Economic History and Ideas
Program Overview
Economic History and Ideas (SESS0024)
Key Information
- Faculty: Faculty of Arts and Humanities
- Teaching department: School of Slavonic and East European Studies
- Credit value: 30
- Restrictions: This module is open to year 2 and year 3/4 students only. In order to register for this course, students must have the following prerequisites completed previously:
- SESS0007 Introduction to Microeconomics
- SESS0008 Introduction to Macroeconomics
- or their equivalents: ECON0002, BCPM0058
Alternative Credit Options
This module is offered in several versions which have different credit weightings (e.g., either 15 or 30 credits).
- Economic History and Ideas A (SESS0025)

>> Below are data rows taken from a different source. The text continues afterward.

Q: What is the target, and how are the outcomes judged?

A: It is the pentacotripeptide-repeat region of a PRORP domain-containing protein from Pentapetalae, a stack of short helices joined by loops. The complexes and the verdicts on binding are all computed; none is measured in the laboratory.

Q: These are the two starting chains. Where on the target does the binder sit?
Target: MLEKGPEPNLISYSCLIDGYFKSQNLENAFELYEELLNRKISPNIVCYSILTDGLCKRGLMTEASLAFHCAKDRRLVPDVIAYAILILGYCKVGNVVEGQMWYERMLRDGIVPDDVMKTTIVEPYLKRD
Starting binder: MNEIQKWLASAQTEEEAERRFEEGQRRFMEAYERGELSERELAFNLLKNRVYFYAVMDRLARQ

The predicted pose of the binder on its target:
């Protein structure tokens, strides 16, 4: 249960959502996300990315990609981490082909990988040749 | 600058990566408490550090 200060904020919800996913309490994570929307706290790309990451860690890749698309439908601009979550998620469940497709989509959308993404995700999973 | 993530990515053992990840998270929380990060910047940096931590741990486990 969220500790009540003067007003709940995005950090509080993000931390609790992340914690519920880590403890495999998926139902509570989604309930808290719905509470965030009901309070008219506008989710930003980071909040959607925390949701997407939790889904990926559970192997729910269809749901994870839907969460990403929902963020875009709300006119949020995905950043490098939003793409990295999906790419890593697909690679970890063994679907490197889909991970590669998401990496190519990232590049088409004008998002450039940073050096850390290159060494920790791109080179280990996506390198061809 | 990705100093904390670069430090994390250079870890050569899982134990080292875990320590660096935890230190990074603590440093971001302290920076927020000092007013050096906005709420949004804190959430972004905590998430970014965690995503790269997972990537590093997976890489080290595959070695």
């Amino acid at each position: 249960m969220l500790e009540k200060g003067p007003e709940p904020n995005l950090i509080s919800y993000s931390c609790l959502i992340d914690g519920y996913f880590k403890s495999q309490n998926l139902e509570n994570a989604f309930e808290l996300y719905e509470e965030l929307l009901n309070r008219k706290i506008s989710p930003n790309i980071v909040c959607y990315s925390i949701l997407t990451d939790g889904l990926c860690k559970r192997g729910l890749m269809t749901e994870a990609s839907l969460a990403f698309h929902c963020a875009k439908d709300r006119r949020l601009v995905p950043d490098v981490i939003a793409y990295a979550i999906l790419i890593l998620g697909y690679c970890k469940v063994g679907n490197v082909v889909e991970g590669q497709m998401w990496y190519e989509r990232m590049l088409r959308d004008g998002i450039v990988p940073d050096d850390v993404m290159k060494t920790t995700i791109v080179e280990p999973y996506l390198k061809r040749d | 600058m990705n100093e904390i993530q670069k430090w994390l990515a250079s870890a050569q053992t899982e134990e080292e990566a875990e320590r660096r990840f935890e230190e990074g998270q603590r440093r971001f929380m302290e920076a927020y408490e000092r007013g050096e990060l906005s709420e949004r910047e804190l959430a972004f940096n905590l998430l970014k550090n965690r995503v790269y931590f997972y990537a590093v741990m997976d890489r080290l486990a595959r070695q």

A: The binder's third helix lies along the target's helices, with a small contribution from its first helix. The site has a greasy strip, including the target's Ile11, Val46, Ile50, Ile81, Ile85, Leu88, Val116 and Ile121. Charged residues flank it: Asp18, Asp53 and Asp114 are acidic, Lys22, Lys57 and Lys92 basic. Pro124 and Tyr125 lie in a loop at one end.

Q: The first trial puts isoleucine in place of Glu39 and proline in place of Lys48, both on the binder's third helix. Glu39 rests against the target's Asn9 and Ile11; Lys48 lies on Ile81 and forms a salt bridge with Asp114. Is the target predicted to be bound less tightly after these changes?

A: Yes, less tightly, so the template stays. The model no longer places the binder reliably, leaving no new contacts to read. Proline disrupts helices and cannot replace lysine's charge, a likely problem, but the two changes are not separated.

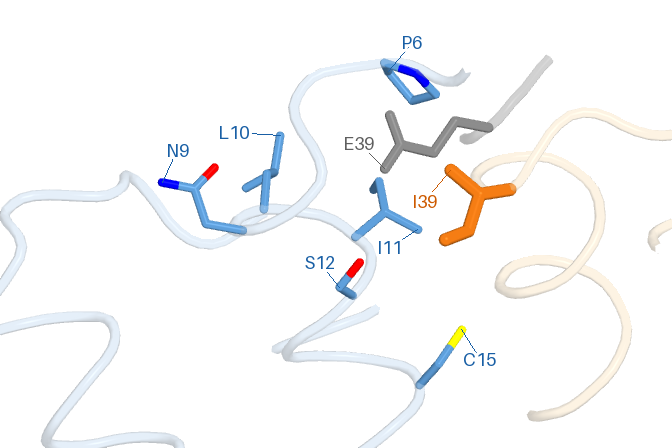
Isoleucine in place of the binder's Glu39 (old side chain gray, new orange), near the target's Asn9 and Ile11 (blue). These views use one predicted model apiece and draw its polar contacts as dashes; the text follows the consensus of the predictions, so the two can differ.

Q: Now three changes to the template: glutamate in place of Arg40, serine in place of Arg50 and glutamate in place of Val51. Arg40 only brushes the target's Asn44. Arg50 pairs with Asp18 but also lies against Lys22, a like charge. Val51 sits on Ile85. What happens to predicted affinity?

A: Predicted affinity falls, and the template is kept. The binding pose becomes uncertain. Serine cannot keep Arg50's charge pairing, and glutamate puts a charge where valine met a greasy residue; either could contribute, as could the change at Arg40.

- Economic History and Ideas A (SESS0054)
Description
The course Economic History and Ideas is a core intermediate (year 2) course for undergraduate students in the new History, Politics and Economics programme. It is a full course unit spanning the autumn and spring terms. The course combines a discussion of modern economic history with analysis of economic theory, so as to provide proper context for the ideas, as they appeared throughout the last two centuries. Each week covers one major topic. About two thirds of the time will be devoted to questions of actual historical economic developments, the remaining one third to history of economic ideas. Topics include, for example, the interaction between institutions and economic development, the demographic transition, market integration, the causes and consequences of technological change, the emergence of modern schooling, the rise and fall of slavery and serfdom, the Great Depression and others on the economic history side; the birth of economics, the debate over free trade in 19th century Europe, the Malthusian trap, the marginalist revolution, the Keynesian critique and the rise of modern growth theory on the history of thought side. The course is comparative in its geographic focus: in considering the trends in economic history, we look not only at the success stories of Britain, Holland and the US but also at the countries of Eastern and Central Europe. The overarching theme in modern economic history of Eastern and Central Europe is the effort to catch up economically (and, by extension, militarily) with the West. The comparative aspect consists in seeing how policies and activities, employed in the West, succeeded or failed in the East- and Central-European context and how specific developmental features of the region contributed to, or detracted from, the long-term economic development.
Teaching Delivery
The course is based on two contact hours per week: in half of the weeks, there is a two-hour lecture, the remaining weeks have a one-hour lecture and one-hour tutorial.
Indicative Topics
- The historical record of economic growth before the Industrial Revolution
- Intensive Growth Begins: The Record
- Growth explanations: geography
- Growth explanations: culture
- Growth explanations: Institutions
- Coerced labour: nature and extent of slavery and serfdom
- Abolition of coerced labour: its logic and timeframe
- Sources and nature of innovation
- Diffusion of new technology
- The Birth of Modern Economics
- The Bad Rap of Dismal Science
- Demographic transition
- Market integration and the first globalization
- The free-trade debate in Europe
- Rise of schooling in 19th and 20th centuries
- Rise of the corporation
- Evolution of the gold standard
- Emergence of modern banking
- Marginalist revolution
- Experiments with central planning
- Famines in modern history
- The Changing labour market
- The Great Depression
- Keynesian economics and the discovery of market failure
- Growth of Public Sector
- The Great Recession and the Fiscal Crisis in Europe
- Growth, inequality and conclusions
Module Aims
To acquaint students with the available record of the long-term trends in economic development around the world and to inform their understanding of the main debates surrounding the causes and the effects of these trends. In terms of skills acquisition, the aim of the module is to improve students' interpretation of empirical evidence, to guide them in developing a good sense of proportion when evaluating historical phenomena and in acquiring basic intellectual immunity against every kind of cockamamie economic quackery that so frequently intrude upon our public discourse.
Module Deliveries for 2026/27 Academic Year
Intended Teaching Term: Terms 1 and 2
- Undergraduate (FHEQ Level 5)
Teaching and Assessment
- Mode of study: In person
- Methods of assessment:
- 60% Coursework
- 40% Exam
- Mark scheme: Numeric Marks
Other Information
- Number of students on module in previous year: 109
- Module leader: Dr Tomas Cvrcek
Module Details
This module description was last updated on 10th March 2026.